(YOUR INSTRUCTIONS):
Starting with the line that contains "Binder F5, in" and stopping after the line that contains "## Trial 3: D20→M", return each line below exactly as written, with no others.

(GIVEN DATA):
——

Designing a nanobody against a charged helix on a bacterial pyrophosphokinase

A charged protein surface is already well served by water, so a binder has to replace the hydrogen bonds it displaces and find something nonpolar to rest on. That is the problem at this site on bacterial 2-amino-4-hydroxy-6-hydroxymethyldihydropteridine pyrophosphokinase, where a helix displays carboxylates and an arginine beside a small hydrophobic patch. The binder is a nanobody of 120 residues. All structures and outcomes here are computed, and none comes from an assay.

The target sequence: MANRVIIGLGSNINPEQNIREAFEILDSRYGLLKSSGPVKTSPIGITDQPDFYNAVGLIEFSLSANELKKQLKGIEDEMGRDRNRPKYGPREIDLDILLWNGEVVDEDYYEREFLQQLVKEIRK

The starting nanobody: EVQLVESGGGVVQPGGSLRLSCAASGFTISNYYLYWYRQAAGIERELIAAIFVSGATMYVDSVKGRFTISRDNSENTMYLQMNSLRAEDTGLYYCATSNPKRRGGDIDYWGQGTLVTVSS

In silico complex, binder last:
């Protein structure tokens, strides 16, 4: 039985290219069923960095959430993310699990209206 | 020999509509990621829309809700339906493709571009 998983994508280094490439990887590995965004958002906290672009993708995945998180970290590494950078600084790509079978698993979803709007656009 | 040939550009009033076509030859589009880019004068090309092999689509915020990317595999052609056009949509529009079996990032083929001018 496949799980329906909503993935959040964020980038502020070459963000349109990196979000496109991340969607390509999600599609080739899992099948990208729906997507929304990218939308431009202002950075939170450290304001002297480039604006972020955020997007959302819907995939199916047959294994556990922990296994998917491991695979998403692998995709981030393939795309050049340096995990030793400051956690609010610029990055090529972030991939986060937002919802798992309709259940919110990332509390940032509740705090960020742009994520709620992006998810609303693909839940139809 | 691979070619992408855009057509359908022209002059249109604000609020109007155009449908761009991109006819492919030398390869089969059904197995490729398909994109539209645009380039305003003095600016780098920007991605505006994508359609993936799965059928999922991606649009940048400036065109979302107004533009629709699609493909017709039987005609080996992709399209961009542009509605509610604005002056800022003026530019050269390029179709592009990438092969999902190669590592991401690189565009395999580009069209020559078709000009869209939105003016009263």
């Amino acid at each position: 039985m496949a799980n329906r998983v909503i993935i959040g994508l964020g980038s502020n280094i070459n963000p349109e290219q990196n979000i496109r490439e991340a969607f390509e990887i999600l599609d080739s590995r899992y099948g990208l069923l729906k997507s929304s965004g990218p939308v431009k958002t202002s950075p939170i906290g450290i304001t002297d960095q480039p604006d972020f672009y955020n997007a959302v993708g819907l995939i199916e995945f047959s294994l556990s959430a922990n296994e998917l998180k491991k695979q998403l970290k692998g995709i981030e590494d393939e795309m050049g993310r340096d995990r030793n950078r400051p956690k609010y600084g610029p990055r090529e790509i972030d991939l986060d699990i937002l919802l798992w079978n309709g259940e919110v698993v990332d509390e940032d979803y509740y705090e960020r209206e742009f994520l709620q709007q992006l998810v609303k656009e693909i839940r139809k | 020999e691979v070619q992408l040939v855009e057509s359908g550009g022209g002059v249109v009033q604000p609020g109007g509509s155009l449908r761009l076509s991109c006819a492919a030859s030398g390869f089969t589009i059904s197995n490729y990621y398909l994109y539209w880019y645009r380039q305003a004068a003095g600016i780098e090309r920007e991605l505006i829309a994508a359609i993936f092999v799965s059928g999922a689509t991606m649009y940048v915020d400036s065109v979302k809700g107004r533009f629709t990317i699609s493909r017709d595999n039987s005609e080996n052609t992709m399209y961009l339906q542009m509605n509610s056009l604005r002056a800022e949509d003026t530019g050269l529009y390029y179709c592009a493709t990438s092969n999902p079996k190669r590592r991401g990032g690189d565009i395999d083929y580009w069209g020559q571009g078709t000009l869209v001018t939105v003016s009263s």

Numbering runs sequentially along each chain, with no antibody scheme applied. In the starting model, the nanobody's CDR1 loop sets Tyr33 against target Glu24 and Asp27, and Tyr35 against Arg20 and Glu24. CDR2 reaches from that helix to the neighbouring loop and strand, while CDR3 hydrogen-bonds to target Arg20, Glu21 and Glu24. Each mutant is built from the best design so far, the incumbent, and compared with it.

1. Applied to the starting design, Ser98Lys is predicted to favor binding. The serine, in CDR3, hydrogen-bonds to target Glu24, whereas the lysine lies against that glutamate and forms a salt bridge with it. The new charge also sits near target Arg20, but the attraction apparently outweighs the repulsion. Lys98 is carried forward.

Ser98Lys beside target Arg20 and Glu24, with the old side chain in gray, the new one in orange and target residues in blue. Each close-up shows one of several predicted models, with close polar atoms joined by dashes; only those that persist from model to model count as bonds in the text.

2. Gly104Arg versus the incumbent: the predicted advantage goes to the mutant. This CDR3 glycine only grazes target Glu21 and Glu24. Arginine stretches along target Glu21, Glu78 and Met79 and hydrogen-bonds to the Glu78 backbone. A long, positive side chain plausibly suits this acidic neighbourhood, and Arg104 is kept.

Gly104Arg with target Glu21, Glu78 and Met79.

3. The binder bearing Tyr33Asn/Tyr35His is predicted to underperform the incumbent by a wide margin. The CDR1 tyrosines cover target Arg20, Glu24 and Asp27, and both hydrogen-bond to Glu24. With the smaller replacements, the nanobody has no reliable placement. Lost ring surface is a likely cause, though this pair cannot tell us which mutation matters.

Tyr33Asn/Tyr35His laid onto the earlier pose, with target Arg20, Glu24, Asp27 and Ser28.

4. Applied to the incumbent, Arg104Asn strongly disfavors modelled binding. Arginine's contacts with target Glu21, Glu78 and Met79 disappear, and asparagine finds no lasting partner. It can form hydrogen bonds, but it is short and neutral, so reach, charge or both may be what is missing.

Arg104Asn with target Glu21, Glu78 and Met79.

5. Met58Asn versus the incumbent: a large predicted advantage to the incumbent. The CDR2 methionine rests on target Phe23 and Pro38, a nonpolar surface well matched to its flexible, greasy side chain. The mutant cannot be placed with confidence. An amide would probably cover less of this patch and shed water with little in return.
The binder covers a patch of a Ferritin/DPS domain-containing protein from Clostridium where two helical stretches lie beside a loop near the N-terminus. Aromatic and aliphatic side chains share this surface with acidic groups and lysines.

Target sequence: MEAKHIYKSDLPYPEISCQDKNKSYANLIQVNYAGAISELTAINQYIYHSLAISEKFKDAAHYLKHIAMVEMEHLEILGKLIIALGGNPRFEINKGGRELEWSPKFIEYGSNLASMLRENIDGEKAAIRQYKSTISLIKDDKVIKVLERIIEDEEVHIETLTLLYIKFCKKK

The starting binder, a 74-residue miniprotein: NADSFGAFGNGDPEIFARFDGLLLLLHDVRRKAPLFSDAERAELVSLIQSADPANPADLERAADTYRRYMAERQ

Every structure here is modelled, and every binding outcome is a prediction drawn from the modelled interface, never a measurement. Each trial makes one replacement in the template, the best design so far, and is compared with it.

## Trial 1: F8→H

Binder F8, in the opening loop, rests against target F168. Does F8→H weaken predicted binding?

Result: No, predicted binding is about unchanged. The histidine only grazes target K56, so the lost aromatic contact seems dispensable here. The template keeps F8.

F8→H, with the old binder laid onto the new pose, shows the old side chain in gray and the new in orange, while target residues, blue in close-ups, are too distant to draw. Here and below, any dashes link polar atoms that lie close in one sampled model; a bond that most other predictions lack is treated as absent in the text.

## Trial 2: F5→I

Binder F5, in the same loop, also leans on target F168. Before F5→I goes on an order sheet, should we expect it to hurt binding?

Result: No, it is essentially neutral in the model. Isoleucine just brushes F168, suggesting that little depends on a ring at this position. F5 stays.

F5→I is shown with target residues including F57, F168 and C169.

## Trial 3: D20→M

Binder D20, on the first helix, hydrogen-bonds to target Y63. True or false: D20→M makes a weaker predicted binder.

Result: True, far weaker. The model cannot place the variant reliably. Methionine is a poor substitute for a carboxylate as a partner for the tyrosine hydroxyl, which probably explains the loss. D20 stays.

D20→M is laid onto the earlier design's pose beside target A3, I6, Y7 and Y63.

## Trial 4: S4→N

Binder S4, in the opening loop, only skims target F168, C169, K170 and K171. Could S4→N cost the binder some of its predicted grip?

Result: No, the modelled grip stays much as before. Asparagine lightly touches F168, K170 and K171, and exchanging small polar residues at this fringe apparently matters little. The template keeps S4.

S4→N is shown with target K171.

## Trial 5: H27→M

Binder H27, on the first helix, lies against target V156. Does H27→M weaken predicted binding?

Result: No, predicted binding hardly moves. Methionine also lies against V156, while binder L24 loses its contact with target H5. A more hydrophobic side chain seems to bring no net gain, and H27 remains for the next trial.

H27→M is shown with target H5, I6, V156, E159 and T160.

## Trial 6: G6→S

——

(SOLUTION TO THE EXERCISE):
Binder F5, in the same loop, also leans on target F168. Before F5→I goes on an order sheet, should we expect it to hurt binding?

Result: No, it is essentially neutral in the model. Isoleucine just brushes F168, suggesting that little depends on a ring at this position. F5 stays.

F5→I is shown with target residues including F57, F168 and C169.

## Trial 3: D20→M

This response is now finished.